The Gap, Inc. (NYSE: GPS)
Class Period: November 24, 2021 - July 11, 2022
Deadline: February 3, 2023
For more info: www.bgandg.com/gps1.
The Complaint alleges that throughout the Class Period, Defendants made false and/or misleading statements and/or failed to disclose that: (1) there were execution missteps in size and assortment at Old Navy related to BODEQUALITY which were adversely impacting Old Navy’s margins and financial results; (2) contrary to the Company’s statements, there were inventory risks relating to BODEQUALITY that were actually existing that were adversely affecting the Company’s operations; and as a result (3) the Company’s statements during the Class Period about the historical financial and operational metrics and purported market opportunities did not accurately reflect the actual business, operations, and financial results and trajectory of the Company, and were materially false and misleading, and lacked a factual basis. When the true details entered the market, the lawsuit claims that investors suffered damages.
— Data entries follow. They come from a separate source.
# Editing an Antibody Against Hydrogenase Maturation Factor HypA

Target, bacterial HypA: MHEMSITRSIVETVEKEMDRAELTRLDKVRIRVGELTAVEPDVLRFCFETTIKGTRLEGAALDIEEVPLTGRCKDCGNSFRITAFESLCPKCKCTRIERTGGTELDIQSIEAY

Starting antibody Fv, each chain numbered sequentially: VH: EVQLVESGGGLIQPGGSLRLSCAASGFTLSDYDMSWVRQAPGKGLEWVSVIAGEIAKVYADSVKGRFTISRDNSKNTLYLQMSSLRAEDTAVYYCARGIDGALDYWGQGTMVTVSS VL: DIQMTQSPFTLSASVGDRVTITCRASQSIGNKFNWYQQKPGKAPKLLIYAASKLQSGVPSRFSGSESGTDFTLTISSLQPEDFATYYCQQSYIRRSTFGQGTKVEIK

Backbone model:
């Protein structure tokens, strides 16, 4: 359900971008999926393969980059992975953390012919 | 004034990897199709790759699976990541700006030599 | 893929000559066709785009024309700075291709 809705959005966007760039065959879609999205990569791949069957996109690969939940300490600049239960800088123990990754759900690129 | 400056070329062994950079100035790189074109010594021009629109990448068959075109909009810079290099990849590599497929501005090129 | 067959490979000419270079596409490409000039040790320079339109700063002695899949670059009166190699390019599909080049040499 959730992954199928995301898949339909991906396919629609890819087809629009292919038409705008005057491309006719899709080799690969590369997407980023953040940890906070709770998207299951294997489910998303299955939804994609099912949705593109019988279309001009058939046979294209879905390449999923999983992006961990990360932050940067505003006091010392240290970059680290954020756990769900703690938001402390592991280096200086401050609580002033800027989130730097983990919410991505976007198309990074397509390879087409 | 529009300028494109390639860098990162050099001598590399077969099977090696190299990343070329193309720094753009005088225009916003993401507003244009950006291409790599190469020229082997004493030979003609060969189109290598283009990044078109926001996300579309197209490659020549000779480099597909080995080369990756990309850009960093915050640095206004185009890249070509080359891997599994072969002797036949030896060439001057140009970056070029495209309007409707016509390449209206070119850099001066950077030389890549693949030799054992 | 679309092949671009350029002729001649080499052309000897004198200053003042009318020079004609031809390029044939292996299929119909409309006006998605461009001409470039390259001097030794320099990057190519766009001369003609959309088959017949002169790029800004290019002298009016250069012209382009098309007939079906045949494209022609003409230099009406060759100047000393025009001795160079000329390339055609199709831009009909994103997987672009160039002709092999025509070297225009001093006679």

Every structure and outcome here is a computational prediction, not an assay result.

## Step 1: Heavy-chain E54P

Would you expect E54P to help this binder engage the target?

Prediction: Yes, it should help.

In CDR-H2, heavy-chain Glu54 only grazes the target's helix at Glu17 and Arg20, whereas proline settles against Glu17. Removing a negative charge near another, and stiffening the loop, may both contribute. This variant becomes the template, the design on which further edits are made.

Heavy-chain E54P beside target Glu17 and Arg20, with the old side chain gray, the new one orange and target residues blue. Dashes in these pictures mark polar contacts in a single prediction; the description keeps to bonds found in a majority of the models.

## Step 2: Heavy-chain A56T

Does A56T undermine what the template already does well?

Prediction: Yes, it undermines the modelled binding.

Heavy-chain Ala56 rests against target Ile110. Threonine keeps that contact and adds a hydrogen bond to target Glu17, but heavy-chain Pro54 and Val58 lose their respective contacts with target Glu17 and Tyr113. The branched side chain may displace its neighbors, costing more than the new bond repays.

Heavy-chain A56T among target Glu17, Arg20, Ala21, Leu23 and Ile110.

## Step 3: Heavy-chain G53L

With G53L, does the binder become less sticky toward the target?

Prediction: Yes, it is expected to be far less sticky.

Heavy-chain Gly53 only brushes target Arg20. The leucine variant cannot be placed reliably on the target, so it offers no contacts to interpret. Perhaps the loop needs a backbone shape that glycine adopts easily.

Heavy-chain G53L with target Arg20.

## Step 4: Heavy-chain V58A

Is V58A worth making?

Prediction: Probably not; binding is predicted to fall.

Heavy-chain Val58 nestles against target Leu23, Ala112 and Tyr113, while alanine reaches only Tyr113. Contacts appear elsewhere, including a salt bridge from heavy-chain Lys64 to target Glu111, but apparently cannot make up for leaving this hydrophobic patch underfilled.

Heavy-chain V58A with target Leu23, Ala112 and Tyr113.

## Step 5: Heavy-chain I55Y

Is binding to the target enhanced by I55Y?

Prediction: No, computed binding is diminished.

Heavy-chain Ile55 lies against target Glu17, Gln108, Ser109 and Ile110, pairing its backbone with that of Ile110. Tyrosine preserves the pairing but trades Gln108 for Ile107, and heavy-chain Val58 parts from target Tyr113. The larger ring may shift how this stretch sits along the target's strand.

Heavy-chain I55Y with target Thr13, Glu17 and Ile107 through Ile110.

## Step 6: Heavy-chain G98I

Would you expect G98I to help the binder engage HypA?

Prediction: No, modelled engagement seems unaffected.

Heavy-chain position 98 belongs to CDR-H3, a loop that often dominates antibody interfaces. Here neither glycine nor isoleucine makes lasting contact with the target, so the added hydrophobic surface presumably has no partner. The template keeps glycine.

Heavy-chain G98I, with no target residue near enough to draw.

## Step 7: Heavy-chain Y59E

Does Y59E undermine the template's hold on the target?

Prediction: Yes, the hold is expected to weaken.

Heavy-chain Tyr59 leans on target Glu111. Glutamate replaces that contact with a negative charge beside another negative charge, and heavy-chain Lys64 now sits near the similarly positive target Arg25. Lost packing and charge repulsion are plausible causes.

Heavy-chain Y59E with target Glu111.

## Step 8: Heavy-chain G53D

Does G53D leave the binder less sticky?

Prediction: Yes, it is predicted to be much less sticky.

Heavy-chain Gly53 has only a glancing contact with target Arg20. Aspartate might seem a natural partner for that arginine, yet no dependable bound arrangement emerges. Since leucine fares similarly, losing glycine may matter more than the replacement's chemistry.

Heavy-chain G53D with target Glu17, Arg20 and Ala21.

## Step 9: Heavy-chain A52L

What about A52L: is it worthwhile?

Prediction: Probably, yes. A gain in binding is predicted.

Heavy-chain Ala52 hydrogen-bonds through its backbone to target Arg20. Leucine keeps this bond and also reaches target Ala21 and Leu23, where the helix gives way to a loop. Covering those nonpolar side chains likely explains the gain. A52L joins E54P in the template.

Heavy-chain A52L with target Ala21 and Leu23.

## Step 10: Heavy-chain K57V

NeoGenomics, Inc. (NASDAQ: NEO)
Class Period: February 27, 2020 - April 26, 2022
Deadline: February 6, 2023
For more info: www.bgandg.com/neo.
The Complaint alleges that Defendants made false and misleading statements or failed to disclose: (i) Defendants represented to investors that it had a “comprehensive menu” of cancer tests with “every kind of testing modality that you can use for cancer, including some of the fast-growing new ones, like next-generation sequencing,” which positioned the Company as a “one-stop-shop” for pathologists and gave NeoGenomics “a competitive advantage” as a “go-to reference lab with a comprehensive menu for just about any kind of tests that you want to have done in cancer.”; (ii) Defendants represented that NeoGenomics could “leverage” the supposedly “fixed cost” structure of its business to improve profitability as revenue increased and touted the Company’s “robust Compliance Program . . . to ensure compliance with the myriad of . . . laws, regulations and governmental guidance applicable to our business.”; and (iii) NeoGenomics violated federal healthcare laws and regulations related to fraud, waste, and abuse.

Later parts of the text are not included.